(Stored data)
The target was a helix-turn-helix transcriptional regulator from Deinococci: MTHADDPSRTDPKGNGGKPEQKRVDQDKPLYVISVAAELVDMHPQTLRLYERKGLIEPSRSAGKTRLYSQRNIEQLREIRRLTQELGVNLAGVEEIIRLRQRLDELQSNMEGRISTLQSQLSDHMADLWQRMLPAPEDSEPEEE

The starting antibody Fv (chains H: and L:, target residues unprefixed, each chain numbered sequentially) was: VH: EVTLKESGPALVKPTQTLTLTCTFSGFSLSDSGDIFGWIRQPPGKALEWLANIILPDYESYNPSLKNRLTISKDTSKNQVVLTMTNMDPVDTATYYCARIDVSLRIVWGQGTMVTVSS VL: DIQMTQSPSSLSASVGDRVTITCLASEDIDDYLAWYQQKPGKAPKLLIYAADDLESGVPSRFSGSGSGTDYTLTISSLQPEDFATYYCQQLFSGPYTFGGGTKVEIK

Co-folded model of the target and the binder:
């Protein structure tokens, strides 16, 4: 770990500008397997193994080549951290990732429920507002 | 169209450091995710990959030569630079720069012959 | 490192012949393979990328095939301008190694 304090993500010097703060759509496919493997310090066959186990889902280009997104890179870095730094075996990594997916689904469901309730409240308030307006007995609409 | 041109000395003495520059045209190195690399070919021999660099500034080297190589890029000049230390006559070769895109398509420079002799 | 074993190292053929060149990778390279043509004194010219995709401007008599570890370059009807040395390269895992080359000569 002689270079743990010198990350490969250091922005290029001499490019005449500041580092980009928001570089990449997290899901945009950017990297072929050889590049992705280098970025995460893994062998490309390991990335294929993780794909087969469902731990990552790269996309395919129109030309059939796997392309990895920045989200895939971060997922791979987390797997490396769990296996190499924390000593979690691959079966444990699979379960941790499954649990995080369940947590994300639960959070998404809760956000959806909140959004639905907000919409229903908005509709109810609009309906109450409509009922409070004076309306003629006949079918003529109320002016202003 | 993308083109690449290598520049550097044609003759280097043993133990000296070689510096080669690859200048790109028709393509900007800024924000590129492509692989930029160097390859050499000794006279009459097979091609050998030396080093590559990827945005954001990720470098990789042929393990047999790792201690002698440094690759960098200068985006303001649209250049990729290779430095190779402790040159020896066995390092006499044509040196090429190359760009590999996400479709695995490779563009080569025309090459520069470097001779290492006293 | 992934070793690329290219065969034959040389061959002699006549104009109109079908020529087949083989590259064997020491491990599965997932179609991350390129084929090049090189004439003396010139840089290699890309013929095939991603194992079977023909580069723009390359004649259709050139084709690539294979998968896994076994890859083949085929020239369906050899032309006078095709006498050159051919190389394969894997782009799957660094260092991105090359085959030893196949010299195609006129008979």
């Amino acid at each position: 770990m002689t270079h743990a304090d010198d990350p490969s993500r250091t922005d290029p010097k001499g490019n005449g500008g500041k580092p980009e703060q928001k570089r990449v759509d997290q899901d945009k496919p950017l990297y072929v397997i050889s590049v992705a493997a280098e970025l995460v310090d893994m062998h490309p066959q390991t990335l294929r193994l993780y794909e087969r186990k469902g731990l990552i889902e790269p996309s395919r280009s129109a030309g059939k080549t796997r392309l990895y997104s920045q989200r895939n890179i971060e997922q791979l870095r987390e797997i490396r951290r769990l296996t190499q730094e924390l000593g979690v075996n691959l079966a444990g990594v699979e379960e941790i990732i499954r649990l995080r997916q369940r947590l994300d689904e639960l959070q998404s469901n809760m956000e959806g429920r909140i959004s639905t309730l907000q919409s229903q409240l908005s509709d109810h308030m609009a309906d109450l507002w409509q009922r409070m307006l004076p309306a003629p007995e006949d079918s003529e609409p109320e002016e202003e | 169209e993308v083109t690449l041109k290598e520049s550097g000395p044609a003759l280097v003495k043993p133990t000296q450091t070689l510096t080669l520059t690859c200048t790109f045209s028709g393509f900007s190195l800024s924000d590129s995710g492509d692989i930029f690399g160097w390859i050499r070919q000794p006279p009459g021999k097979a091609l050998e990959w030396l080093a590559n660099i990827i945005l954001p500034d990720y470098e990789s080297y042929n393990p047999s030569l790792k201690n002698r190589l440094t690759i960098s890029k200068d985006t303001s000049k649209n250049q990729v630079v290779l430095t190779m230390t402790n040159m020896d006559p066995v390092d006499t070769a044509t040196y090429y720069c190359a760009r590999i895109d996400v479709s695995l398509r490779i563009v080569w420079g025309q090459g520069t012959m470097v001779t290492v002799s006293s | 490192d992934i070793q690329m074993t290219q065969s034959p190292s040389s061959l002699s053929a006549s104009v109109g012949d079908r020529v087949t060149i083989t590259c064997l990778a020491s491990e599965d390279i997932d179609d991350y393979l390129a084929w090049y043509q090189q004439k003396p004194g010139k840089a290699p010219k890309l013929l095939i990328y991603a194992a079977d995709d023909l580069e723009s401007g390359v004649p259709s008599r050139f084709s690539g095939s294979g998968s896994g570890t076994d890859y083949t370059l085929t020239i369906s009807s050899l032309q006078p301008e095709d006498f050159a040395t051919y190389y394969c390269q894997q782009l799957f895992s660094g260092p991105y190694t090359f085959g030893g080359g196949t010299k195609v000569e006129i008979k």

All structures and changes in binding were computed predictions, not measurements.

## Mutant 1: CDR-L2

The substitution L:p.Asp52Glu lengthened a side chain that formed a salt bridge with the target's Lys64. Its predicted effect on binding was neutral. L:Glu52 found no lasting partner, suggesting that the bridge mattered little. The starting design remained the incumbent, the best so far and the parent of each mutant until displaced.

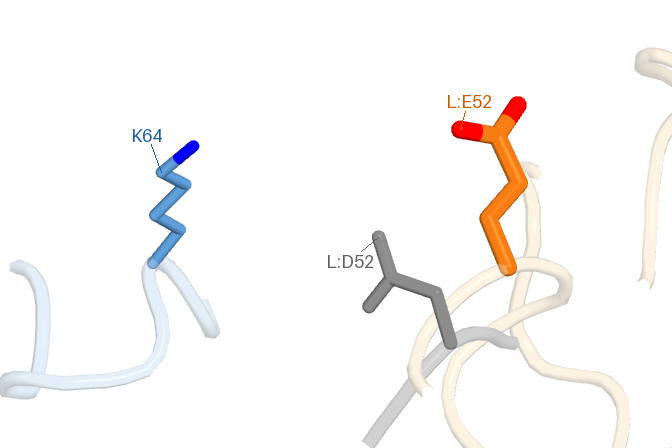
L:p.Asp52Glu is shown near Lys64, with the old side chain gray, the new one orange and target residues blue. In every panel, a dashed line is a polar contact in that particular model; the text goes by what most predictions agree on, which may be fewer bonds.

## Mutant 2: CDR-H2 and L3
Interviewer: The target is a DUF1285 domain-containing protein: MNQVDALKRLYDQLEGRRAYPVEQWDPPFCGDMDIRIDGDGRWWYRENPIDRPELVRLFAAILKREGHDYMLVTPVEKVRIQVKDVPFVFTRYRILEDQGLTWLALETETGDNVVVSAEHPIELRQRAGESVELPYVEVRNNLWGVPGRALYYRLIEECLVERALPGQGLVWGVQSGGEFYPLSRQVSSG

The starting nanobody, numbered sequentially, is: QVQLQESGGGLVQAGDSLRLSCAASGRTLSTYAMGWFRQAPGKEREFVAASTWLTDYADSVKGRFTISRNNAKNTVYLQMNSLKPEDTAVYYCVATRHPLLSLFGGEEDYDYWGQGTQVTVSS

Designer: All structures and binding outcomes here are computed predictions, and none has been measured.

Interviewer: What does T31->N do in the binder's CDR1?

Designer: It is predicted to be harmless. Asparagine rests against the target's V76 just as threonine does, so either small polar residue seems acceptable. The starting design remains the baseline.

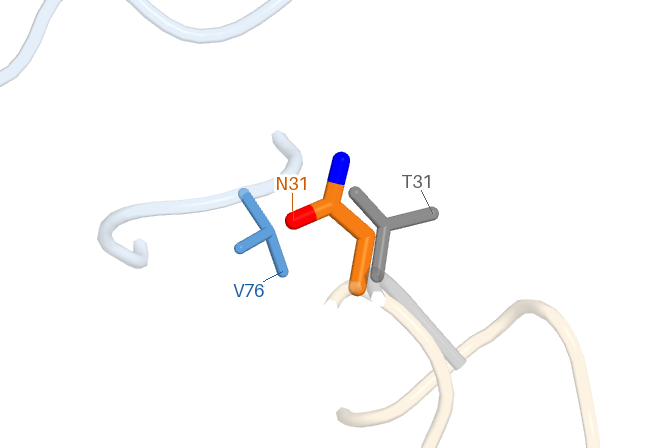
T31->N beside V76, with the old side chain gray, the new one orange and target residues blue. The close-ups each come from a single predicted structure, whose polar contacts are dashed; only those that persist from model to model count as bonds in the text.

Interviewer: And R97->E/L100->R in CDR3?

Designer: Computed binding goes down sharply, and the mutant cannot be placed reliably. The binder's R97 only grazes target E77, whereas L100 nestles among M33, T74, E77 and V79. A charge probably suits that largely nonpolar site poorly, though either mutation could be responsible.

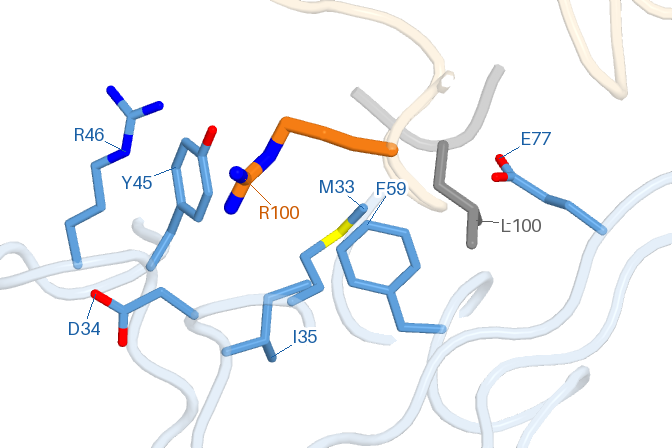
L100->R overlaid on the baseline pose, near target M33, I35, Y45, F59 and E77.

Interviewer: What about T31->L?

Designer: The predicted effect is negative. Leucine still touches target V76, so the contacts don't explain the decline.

## TASK DETAILS
Beginning at the line with "Interviewer: And R97->E/L100->R in CDR3?", reproduce each line exactly through the last line of the records above, with pictures left out.

## RESPONSE TO THIS TASK
Interviewer: And R97->E/L100->R in CDR3?

Designer: Computed binding goes down sharply, and the mutant cannot be placed reliably. The binder's R97 only grazes target E77, whereas L100 nestles among M33, T74, E77 and V79. A charge probably suits that largely nonpolar site poorly, though either mutation could be responsible.

L100->R overlaid on the baseline pose, near target M33, I35, Y45, F59 and E77.

Interviewer: What about T31->L?

Designer: The predicted effect is negative. Leucine still touches target V76, so the contacts don't explain the decline.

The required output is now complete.